Useful tips

Navigation is a life-long learning process, and there is always more to find out and new places to explore. When you know the basics, you can learn more, explore new features and go even further.

Time and distance

By keeping track of time and your pace, you can estimate how far you have walked – and when you will reach your destination.

Navigating safely

When planning and travelling, use significant terrain objects to mark your route. Examples include rivers and lakes, hills, fields, paths, roads and power lines. By holding onto this visual “handrail” you travel faster and more safely, reducing the number of possible route-finding errors.

Orienting the Map

To quickly orient oneself with the map is an important aspect of orienteering. To determine your direction of travel, make sure the map is always oriented to north by matching the Magnetic North lines to the direction of Magnetic North on the ground by using the compass.

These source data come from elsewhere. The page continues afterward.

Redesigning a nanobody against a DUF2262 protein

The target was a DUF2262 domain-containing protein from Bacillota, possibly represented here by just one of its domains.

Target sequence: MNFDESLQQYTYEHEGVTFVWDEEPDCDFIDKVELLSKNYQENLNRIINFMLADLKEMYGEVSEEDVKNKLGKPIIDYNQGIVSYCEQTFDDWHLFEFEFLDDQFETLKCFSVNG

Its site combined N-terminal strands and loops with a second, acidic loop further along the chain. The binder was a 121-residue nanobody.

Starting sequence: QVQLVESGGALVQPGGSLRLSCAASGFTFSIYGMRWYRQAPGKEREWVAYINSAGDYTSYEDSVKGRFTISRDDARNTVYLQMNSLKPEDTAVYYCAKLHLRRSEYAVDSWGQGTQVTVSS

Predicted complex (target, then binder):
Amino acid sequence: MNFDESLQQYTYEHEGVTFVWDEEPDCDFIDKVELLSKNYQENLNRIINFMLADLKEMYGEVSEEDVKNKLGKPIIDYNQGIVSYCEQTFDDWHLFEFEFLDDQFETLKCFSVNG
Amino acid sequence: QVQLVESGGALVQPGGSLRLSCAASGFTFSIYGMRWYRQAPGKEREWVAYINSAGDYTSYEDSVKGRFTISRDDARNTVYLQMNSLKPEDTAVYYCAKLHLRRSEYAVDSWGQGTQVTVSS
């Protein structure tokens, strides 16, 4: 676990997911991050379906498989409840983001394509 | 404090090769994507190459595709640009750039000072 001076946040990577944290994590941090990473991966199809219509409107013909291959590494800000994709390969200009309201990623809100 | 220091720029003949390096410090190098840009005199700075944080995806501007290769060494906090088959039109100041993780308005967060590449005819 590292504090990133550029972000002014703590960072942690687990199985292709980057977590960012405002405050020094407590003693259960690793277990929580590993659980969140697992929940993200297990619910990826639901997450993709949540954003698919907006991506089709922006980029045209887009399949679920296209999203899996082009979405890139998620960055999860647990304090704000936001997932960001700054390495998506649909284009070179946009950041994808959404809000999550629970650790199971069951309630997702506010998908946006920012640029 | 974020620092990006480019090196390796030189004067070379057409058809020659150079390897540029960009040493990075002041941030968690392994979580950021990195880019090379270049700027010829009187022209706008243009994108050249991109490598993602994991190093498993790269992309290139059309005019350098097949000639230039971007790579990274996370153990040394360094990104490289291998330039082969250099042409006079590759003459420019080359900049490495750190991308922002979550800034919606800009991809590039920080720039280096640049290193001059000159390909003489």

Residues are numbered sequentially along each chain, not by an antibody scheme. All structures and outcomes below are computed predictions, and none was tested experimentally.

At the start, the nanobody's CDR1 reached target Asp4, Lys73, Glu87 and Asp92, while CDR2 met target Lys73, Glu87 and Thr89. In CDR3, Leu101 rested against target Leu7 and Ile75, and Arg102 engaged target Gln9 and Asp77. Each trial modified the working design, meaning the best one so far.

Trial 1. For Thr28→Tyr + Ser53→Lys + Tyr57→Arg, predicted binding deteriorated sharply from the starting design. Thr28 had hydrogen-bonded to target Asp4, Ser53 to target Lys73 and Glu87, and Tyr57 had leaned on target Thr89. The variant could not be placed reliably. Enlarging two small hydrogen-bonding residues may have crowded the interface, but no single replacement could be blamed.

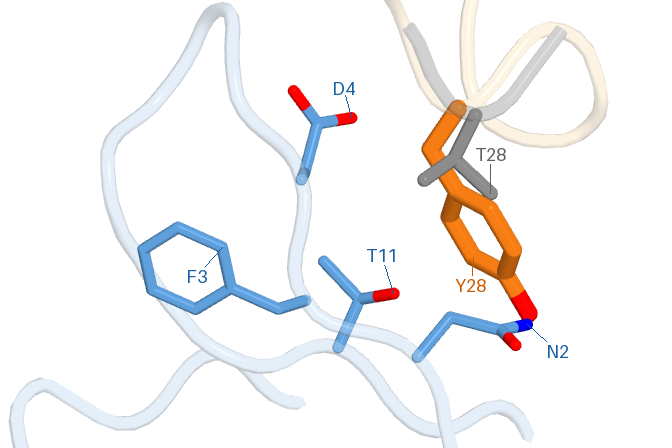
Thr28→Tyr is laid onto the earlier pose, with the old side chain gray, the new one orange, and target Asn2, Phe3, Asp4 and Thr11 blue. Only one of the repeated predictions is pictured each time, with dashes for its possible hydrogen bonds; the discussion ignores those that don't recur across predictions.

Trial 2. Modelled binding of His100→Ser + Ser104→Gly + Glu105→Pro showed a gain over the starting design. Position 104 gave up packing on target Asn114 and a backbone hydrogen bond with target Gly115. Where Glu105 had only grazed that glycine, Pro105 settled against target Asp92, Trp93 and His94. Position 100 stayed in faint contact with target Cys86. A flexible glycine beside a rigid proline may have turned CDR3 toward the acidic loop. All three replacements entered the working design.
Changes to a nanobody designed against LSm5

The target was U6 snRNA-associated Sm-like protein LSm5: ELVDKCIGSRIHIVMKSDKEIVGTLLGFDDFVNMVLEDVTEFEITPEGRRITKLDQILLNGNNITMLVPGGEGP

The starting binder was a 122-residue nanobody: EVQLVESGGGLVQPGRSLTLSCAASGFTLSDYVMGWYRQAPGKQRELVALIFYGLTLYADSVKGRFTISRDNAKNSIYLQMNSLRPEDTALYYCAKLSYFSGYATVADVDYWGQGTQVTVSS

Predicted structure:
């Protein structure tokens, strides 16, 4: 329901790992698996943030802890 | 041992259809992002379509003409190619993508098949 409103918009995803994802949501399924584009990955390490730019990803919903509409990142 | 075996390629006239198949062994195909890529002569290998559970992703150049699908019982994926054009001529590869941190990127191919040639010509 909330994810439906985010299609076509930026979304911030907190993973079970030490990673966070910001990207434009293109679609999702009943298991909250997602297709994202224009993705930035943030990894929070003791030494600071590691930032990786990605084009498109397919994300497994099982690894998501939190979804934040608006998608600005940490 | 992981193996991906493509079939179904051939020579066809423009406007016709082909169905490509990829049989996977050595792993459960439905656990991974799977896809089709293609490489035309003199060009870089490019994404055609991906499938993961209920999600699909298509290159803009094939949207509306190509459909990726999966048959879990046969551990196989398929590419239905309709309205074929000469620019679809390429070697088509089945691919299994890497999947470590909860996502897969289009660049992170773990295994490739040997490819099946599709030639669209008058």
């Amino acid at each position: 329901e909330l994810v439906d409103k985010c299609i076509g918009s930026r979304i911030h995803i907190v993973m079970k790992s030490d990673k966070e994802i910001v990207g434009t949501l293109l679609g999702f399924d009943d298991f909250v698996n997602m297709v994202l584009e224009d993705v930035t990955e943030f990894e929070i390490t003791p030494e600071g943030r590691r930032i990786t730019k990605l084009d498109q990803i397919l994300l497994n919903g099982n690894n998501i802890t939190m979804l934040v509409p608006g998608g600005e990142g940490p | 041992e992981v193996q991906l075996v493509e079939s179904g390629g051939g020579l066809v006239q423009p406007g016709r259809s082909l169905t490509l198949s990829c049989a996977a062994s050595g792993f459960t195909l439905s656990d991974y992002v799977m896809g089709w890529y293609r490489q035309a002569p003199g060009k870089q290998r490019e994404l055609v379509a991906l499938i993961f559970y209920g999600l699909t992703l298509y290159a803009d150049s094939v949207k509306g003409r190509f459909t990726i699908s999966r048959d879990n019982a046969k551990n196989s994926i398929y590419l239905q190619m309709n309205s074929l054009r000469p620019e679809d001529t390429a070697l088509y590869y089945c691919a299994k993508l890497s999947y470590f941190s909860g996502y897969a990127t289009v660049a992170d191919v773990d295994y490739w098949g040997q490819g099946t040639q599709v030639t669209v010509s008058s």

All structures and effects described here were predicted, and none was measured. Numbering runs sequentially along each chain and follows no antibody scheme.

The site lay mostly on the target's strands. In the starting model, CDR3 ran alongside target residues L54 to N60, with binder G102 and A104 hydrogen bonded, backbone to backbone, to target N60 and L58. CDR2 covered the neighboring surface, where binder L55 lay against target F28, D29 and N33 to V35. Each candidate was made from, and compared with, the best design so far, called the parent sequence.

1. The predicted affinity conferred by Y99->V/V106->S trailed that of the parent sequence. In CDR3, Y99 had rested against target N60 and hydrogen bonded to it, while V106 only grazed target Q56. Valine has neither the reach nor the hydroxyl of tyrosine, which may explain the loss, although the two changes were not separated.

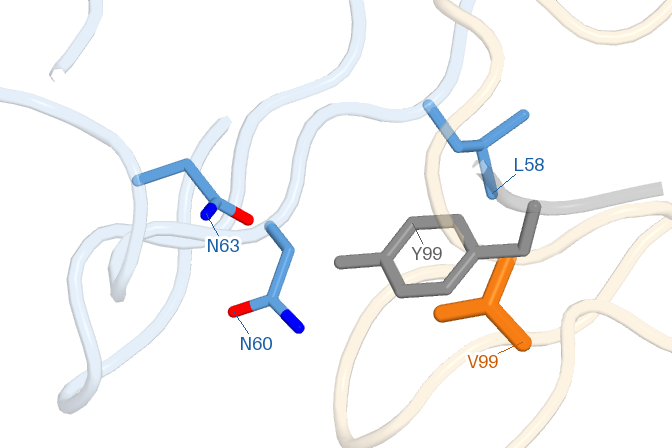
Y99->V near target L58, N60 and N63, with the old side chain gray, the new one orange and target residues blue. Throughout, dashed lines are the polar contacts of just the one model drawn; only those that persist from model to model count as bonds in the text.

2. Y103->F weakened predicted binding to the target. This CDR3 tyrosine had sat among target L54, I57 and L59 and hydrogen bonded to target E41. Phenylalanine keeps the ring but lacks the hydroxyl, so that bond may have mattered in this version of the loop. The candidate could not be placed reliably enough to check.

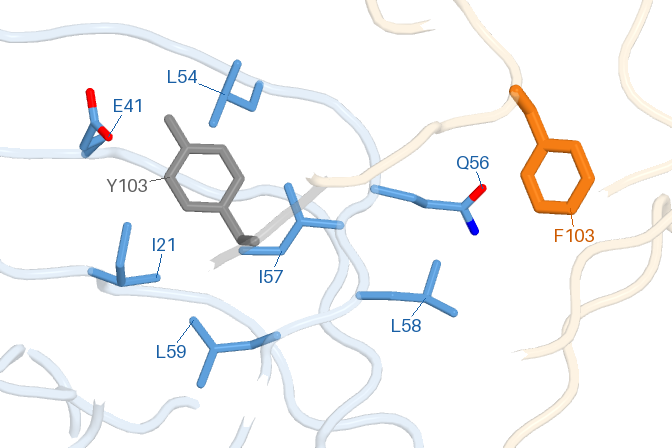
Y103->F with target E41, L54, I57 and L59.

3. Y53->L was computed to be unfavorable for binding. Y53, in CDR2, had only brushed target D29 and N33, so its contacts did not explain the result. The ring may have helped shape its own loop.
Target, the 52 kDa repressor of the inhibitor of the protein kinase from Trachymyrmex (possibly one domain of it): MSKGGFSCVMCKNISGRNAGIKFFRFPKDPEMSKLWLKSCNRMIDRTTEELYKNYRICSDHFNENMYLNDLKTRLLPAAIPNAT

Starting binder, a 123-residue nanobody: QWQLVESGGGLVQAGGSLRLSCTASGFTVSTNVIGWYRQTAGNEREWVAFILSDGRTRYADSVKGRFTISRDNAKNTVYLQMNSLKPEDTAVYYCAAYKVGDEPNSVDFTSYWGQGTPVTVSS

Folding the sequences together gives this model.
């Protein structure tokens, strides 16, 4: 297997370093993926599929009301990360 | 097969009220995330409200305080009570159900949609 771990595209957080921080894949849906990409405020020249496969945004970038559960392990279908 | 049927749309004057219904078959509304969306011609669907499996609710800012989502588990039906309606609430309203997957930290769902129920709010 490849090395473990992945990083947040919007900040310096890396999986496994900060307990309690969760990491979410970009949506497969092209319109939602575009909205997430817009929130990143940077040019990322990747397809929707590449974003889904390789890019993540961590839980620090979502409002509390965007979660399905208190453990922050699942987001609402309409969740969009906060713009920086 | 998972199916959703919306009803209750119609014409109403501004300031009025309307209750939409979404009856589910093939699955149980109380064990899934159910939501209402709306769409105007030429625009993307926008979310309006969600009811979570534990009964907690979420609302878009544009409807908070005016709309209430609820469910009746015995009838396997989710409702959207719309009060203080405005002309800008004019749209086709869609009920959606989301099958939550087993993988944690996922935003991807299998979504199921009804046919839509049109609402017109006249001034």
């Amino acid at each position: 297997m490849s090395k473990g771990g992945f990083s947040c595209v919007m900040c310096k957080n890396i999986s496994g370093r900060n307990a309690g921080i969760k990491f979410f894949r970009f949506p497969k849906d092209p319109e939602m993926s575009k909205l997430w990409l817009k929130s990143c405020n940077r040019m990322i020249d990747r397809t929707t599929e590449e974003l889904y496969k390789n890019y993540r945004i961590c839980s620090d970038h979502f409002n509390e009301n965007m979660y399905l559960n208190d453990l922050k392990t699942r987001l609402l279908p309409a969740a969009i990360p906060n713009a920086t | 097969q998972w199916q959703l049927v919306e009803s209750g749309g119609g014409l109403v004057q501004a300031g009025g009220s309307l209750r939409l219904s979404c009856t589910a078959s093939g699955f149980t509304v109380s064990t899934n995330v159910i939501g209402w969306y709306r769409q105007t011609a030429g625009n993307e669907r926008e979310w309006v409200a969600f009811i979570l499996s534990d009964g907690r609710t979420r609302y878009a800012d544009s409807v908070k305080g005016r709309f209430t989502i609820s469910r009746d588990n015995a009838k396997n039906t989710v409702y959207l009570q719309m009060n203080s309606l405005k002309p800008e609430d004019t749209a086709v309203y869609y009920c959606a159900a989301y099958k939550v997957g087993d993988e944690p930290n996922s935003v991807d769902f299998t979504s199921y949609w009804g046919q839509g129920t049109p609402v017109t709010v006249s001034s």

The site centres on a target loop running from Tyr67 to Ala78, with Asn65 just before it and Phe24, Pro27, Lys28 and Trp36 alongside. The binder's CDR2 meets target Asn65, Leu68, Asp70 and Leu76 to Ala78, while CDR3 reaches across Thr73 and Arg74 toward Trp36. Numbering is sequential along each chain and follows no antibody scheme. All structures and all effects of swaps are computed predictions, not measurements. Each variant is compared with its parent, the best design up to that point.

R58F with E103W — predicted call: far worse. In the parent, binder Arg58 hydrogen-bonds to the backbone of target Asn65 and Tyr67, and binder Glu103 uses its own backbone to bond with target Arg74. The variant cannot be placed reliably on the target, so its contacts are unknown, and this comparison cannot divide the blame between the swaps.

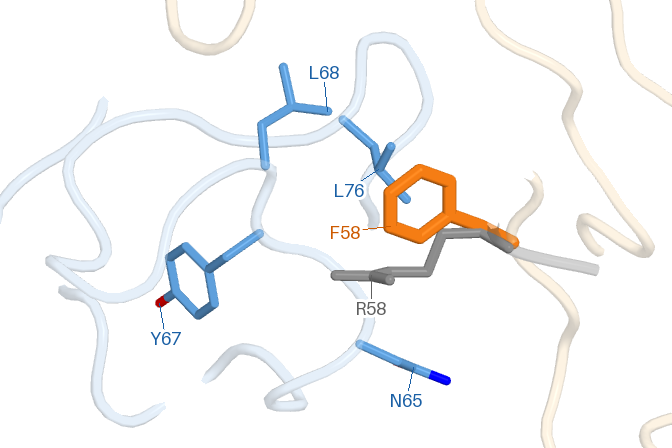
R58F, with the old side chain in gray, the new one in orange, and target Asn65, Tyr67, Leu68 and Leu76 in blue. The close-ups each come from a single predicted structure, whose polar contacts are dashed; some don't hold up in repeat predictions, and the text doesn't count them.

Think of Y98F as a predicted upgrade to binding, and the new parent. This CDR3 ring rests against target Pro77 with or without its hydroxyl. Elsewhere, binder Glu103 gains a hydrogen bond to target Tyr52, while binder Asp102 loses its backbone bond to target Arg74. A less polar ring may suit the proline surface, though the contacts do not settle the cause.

Positioning With Cross-Bearings

By following the Silva 1-2-3 System in reverse order, it’s easy to plot a compass bearing onto a map. Take a bearing to an object in the field that you can also locate on the map. Place the compass on the map with the baseplate’s long side intersecting the object to which the bearing was taken. Draw a line along the baseplate, and your position is somewhere along this line. Repeat the procedure using another object that you can see from your current location and you’ll be at the intersection of the two lines. For best accuracy, use objects that are on a 90-degree angle from each other versus your location. For even greater accuracy, use three lines.